* What this task involves:
Below are the entries. Transcribe exactly the lines from the one with "The starting design" through the one with "structure tokens, strides", ends included, and leave out all others.
Exercise data Start Marker
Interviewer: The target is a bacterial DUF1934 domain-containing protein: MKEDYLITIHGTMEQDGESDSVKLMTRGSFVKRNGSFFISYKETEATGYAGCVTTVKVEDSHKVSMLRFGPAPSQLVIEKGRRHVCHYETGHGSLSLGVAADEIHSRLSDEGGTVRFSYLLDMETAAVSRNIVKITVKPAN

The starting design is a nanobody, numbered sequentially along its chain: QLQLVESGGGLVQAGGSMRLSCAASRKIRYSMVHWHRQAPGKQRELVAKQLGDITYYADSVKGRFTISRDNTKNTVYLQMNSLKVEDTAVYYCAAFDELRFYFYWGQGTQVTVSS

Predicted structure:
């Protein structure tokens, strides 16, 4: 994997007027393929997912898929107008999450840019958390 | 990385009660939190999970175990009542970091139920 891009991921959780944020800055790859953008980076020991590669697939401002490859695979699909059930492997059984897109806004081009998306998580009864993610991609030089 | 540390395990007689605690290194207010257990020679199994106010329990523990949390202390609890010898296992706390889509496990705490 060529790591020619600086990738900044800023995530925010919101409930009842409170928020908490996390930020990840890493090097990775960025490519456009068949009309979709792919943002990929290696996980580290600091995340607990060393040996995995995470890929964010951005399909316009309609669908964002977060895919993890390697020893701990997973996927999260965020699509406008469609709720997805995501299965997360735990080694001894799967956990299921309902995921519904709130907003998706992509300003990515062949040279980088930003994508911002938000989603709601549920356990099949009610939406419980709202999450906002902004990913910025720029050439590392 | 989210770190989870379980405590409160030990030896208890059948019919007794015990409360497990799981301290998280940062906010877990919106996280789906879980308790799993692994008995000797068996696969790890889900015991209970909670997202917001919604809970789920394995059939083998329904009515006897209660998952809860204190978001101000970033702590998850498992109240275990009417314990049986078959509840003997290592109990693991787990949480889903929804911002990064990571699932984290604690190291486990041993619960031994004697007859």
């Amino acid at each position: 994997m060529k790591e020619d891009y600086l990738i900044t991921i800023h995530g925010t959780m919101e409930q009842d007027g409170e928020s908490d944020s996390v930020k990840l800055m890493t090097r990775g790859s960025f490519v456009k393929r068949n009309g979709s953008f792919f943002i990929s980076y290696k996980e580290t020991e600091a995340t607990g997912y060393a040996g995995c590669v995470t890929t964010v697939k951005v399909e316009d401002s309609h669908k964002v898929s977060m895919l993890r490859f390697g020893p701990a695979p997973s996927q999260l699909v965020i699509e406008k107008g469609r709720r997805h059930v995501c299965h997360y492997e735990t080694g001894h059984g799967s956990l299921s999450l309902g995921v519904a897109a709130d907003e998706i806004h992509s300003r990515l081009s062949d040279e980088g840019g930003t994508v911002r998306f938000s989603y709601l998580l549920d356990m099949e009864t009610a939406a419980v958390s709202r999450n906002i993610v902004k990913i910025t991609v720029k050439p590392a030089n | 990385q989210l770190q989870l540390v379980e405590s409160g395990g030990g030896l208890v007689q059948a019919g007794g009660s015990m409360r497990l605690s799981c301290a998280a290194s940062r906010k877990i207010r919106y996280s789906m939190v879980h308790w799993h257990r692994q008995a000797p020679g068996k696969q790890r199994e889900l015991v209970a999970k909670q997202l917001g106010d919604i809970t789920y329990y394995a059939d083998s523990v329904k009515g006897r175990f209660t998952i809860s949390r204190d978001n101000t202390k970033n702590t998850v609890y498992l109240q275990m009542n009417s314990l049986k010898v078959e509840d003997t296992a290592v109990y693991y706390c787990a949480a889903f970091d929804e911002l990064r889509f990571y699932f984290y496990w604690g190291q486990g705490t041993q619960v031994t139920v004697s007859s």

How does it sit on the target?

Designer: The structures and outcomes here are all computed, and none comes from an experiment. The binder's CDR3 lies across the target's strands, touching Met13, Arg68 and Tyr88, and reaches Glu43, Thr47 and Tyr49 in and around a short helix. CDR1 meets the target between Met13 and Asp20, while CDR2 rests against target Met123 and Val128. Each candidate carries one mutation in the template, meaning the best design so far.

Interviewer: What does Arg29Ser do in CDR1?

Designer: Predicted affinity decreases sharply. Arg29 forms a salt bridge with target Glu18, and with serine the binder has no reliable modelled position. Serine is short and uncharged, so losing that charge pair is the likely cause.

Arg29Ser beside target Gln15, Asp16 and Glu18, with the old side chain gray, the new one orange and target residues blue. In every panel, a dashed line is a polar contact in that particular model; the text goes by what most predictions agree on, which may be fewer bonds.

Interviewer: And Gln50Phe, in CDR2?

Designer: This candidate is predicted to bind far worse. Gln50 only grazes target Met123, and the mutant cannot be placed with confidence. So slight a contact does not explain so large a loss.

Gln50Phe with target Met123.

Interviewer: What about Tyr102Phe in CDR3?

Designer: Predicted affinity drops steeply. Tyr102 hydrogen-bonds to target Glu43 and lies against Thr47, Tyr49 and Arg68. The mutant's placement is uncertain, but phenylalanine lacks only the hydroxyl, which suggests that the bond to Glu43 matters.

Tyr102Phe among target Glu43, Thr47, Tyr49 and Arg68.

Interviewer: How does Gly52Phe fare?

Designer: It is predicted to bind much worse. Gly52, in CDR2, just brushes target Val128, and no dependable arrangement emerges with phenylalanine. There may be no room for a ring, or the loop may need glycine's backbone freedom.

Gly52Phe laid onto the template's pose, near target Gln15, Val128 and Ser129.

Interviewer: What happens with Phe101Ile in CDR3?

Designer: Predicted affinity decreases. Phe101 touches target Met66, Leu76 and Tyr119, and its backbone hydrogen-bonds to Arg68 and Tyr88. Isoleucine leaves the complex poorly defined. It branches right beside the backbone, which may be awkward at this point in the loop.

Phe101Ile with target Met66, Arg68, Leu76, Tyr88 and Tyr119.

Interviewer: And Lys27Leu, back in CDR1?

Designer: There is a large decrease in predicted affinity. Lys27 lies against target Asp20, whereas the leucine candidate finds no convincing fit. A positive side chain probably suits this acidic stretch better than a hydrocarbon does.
Exercise data End Marker
* Response box:
The starting design is a nanobody, numbered sequentially along its chain: QLQLVESGGGLVQAGGSMRLSCAASRKIRYSMVHWHRQAPGKQRELVAKQLGDITYYADSVKGRFTISRDNTKNTVYLQMNSLKVEDTAVYYCAAFDELRFYFYWGQGTQVTVSS

Predicted structure:
């Protein structure tokens, strides 16, 4: 994997007027393929997912898929107008999450840019958390 | 990385009660939190999970175990009542970091139920 891009991921959780944020800055790859953008980076020991590669697939401002490859695979699909059930492997059984897109806004081009998306998580009864993610991609030089 | 540390395990007689605690290194207010257990020679199994106010329990523990949390202390609890010898296992706390889509496990705490 060529790591020619600086990738900044800023995530925010919101409930009842409170928020908490996390930020990840890493090097990775960025490519456009068949009309979709792919943002990929290696996980580290600091995340607990060393040996995995995470890929964010951005399909316009309609669908964002977060895919993890390697020893701990997973996927999260965020699509406008469609709720997805995501299965997360735990080694001894799967956990299921309902995921519904709130907003998706992509300003990515062949040279980088930003994508911002938000989603709601549920356990099949009610939406419980709202999450906002902004990913910025720029050439590392 | 989210770190989870379980405590409160030990030896208890059948019919007794015990409360497990799981301290998280940062906010877990919106996280789906879980308790799993692994008995000797068996696969790890889900015991209970909670997202917001919604809970789920394995059939083998329904009515006897209660998952809860204190978001101000970033702590998850498992109240275990009417314990049986078959509840003997290592109990693991787990949480889903929804911002990064990571699932984290604690190291486990041993619960031994004697007859």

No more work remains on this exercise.